Originally dedicated to St John the Baptist, the church was re-dedicated during the 19th century. It is located on Browns Lane

The church is a part of the Benefice of Keyworth Stanton and Bunny, comprising the following churches:
- St Mary Magdalene, Keyworth;
- All Saints, Stanton-on-the-Wolds; and
- St Mary the Virgin, Bunny with Bradmore.

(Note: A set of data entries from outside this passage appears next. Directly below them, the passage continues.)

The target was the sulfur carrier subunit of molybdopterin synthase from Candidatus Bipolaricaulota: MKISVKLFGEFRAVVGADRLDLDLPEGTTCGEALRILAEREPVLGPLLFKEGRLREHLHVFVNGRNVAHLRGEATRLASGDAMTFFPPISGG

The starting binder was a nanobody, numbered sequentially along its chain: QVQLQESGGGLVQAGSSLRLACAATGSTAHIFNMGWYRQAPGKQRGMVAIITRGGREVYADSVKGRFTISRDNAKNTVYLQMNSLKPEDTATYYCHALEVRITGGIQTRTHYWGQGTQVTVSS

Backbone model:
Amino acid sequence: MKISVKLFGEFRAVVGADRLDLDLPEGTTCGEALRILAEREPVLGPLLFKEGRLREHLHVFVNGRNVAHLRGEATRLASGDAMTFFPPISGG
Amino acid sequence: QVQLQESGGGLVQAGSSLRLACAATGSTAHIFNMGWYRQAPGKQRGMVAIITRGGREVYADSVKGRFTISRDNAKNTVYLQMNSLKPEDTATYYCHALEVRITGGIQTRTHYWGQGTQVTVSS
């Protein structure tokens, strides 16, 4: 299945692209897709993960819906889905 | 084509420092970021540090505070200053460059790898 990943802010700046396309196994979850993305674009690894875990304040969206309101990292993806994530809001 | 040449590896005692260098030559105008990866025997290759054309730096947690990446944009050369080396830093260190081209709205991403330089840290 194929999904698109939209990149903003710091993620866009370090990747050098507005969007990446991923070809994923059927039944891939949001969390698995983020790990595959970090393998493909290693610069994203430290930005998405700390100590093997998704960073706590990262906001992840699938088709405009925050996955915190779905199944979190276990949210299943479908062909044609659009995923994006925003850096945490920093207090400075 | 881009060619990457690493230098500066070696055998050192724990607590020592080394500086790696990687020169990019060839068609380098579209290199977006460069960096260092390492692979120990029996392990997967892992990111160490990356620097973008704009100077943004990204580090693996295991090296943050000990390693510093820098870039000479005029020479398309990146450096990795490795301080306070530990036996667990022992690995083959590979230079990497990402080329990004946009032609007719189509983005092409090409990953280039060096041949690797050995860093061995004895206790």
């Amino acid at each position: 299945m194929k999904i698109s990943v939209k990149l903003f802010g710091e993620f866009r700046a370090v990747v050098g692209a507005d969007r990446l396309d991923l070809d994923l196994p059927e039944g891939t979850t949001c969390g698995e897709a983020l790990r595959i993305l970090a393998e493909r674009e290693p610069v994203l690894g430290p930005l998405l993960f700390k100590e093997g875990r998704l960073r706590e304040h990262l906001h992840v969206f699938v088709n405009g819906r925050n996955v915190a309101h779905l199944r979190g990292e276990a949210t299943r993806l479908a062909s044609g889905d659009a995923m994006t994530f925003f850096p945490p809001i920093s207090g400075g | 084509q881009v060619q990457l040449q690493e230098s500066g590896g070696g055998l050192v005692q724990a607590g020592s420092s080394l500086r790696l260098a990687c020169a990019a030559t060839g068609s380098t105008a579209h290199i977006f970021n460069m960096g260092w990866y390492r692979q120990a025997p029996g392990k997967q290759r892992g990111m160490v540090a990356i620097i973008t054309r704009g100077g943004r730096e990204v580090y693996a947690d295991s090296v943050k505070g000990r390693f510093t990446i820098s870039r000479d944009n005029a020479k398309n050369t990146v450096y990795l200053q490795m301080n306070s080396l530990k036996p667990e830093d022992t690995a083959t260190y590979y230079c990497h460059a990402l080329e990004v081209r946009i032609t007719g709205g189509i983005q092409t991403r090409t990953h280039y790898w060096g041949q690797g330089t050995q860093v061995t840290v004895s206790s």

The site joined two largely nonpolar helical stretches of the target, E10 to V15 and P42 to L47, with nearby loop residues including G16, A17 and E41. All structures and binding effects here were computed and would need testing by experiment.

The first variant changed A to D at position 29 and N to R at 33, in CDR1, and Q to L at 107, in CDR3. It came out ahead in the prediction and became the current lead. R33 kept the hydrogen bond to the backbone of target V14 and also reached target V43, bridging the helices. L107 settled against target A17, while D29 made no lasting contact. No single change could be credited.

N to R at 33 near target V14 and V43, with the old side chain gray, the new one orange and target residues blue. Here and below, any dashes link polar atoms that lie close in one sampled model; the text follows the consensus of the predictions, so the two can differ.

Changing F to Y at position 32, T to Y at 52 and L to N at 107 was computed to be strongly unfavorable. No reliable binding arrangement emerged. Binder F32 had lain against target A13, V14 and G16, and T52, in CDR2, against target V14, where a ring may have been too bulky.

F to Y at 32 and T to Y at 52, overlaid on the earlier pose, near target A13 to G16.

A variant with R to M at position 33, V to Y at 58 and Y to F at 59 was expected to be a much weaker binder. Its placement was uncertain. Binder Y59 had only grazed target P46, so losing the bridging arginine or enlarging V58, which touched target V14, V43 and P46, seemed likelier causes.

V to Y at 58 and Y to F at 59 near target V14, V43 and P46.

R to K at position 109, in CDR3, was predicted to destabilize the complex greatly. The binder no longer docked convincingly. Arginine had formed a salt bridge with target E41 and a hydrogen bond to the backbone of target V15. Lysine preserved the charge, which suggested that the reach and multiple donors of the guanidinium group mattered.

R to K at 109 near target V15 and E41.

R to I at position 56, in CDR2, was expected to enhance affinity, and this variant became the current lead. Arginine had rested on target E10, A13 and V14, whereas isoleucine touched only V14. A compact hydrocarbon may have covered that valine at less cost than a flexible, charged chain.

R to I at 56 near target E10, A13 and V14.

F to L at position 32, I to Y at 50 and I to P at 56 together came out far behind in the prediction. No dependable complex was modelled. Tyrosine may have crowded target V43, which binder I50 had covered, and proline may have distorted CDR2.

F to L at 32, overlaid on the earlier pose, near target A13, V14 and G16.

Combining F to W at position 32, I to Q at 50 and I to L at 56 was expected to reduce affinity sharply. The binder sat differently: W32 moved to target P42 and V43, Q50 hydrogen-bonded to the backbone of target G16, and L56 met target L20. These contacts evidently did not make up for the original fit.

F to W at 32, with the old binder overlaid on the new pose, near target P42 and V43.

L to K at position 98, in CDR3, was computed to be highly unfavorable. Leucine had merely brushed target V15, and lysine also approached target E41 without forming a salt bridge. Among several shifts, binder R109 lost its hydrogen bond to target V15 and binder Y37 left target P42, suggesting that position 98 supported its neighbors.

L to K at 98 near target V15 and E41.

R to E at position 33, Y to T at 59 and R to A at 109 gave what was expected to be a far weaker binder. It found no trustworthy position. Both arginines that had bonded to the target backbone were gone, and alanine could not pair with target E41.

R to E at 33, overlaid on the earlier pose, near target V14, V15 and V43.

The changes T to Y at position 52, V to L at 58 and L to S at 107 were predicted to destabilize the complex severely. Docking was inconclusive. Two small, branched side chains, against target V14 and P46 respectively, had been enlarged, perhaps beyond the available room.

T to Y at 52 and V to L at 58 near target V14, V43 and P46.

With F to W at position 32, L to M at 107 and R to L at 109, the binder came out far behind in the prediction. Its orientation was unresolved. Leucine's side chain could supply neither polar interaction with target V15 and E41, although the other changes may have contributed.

===Stanton-on-the-Wolds Golf Club===

The club was established in March 1906 by local residents. The course has 18 holes and was designed by the architect and golfer Tom Williamson.

===Bus services===

From Monday to Saturday, Stanton-on-the-Wolds is served by the number 19 Nottingham to Oakham bus. This passes along the Melton Road (A606) five times a day in each direction and runs via Tollerton, Normanton-on-the-Wolds, Nether Broughton, Melton Mowbray, Ashwell, and Langham

The Nottingham Minibus 853 service also runs on Monday to Saturday, from Hickling and Kinoulton through Stanton, Keyworth, Plumtree, and Tollerton to the Morrisons supermarket in Gamston. This service runs three times a day in each direction. The bus runs along Stanton Lane and Browns Lane and stops on request.